RECORDS FOR THE EXERCISE -
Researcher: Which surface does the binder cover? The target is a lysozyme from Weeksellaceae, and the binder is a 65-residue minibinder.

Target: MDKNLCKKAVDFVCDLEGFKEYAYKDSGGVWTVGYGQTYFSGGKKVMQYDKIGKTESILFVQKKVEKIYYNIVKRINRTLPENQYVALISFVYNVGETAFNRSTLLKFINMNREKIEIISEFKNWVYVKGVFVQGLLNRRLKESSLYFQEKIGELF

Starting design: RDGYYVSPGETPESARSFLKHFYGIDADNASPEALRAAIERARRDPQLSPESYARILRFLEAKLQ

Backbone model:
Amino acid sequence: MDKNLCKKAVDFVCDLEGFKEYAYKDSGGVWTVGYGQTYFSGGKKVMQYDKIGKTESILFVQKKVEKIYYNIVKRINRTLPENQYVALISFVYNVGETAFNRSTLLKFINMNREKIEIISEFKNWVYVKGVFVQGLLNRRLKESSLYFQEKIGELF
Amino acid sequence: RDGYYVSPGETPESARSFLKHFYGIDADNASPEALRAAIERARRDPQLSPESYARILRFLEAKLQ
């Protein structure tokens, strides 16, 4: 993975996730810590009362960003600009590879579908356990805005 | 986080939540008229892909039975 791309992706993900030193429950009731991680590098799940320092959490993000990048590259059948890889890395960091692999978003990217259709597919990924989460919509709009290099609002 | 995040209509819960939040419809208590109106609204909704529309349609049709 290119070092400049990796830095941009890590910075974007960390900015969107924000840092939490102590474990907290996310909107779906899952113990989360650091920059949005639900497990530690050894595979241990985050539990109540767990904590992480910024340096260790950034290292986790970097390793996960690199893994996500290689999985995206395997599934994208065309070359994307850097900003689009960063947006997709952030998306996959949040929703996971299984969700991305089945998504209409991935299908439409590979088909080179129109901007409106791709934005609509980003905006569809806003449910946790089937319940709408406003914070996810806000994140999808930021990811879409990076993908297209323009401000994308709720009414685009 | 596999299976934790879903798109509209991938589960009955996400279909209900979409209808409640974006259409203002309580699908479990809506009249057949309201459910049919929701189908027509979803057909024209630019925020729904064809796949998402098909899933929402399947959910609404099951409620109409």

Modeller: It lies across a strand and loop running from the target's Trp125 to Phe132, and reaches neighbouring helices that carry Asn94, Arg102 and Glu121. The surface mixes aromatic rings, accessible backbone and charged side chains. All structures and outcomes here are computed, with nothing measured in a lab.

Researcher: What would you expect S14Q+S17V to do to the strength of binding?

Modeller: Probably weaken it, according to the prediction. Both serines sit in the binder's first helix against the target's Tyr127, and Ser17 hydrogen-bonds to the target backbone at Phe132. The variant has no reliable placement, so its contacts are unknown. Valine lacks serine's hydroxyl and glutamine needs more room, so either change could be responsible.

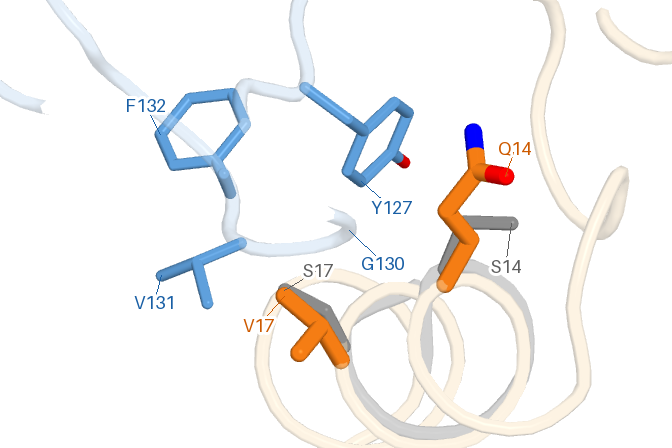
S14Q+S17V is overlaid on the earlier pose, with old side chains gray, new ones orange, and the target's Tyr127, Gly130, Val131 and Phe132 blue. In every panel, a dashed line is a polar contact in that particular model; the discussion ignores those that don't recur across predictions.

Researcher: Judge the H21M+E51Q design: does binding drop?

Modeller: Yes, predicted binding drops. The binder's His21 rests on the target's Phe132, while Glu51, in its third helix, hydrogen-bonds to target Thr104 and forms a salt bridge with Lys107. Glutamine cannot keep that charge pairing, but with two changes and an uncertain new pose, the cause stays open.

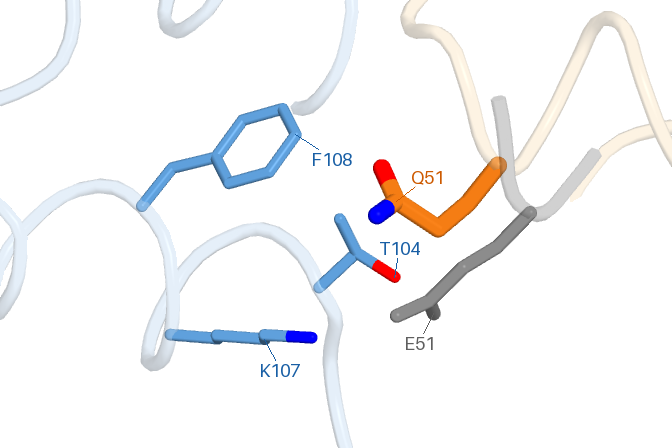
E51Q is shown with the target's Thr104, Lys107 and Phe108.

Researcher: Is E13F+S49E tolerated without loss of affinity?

TASK GOAL - Write out the data word for word. Any picture is to be skipped.

RESPONSE TO THE EXERCISE -
Researcher: Which surface does the binder cover? The target is a lysozyme from Weeksellaceae, and the binder is a 65-residue minibinder.

Target: MDKNLCKKAVDFVCDLEGFKEYAYKDSGGVWTVGYGQTYFSGGKKVMQYDKIGKTESILFVQKKVEKIYYNIVKRINRTLPENQYVALISFVYNVGETAFNRSTLLKFINMNREKIEIISEFKNWVYVKGVFVQGLLNRRLKESSLYFQEKIGELF

Starting design: RDGYYVSPGETPESARSFLKHFYGIDADNASPEALRAAIERARRDPQLSPESYARILRFLEAKLQ

Backbone model:
Amino acid sequence: MDKNLCKKAVDFVCDLEGFKEYAYKDSGGVWTVGYGQTYFSGGKKVMQYDKIGKTESILFVQKKVEKIYYNIVKRINRTLPENQYVALISFVYNVGETAFNRSTLLKFINMNREKIEIISEFKNWVYVKGVFVQGLLNRRLKESSLYFQEKIGELF
Amino acid sequence: RDGYYVSPGETPESARSFLKHFYGIDADNASPEALRAAIERARRDPQLSPESYARILRFLEAKLQ
């Protein structure tokens, strides 16, 4: 993975996730810590009362960003600009590879579908356990805005 | 986080939540008229892909039975 791309992706993900030193429950009731991680590098799940320092959490993000990048590259059948890889890395960091692999978003990217259709597919990924989460919509709009290099609002 | 995040209509819960939040419809208590109106609204909704529309349609049709 290119070092400049990796830095941009890590910075974007960390900015969107924000840092939490102590474990907290996310909107779906899952113990989360650091920059949005639900497990530690050894595979241990985050539990109540767990904590992480910024340096260790950034290292986790970097390793996960690199893994996500290689999985995206395997599934994208065309070359994307850097900003689009960063947006997709952030998306996959949040929703996971299984969700991305089945998504209409991935299908439409590979088909080179129109901007409106791709934005609509980003905006569809806003449910946790089937319940709408406003914070996810806000994140999808930021990811879409990076993908297209323009401000994308709720009414685009 | 596999299976934790879903798109509209991938589960009955996400279909209900979409209808409640974006259409203002309580699908479990809506009249057949309201459910049919929701189908027509979803057909024209630019925020729904064809796949998402098909899933929402399947959910609404099951409620109409």

Modeller: It lies across a strand and loop running from the target's Trp125 to Phe132, and reaches neighbouring helices that carry Asn94, Arg102 and Glu121. The surface mixes aromatic rings, accessible backbone and charged side chains. All structures and outcomes here are computed, with nothing measured in a lab.

Researcher: What would you expect S14Q+S17V to do to the strength of binding?

Modeller: Probably weaken it, according to the prediction. Both serines sit in the binder's first helix against the target's Tyr127, and Ser17 hydrogen-bonds to the target backbone at Phe132. The variant has no reliable placement, so its contacts are unknown. Valine lacks serine's hydroxyl and glutamine needs more room, so either change could be responsible.

S14Q+S17V is overlaid on the earlier pose, with old side chains gray, new ones orange, and the target's Tyr127, Gly130, Val131 and Phe132 blue. In every panel, a dashed line is a polar contact in that particular model; the discussion ignores those that don't recur across predictions.

Researcher: Judge the H21M+E51Q design: does binding drop?

Modeller: Yes, predicted binding drops. The binder's His21 rests on the target's Phe132, while Glu51, in its third helix, hydrogen-bonds to target Thr104 and forms a salt bridge with Lys107. Glutamine cannot keep that charge pairing, but with two changes and an uncertain new pose, the cause stays open.

E51Q is shown with the target's Thr104, Lys107 and Phe108.

Researcher: Is E13F+S49E tolerated without loss of affinity?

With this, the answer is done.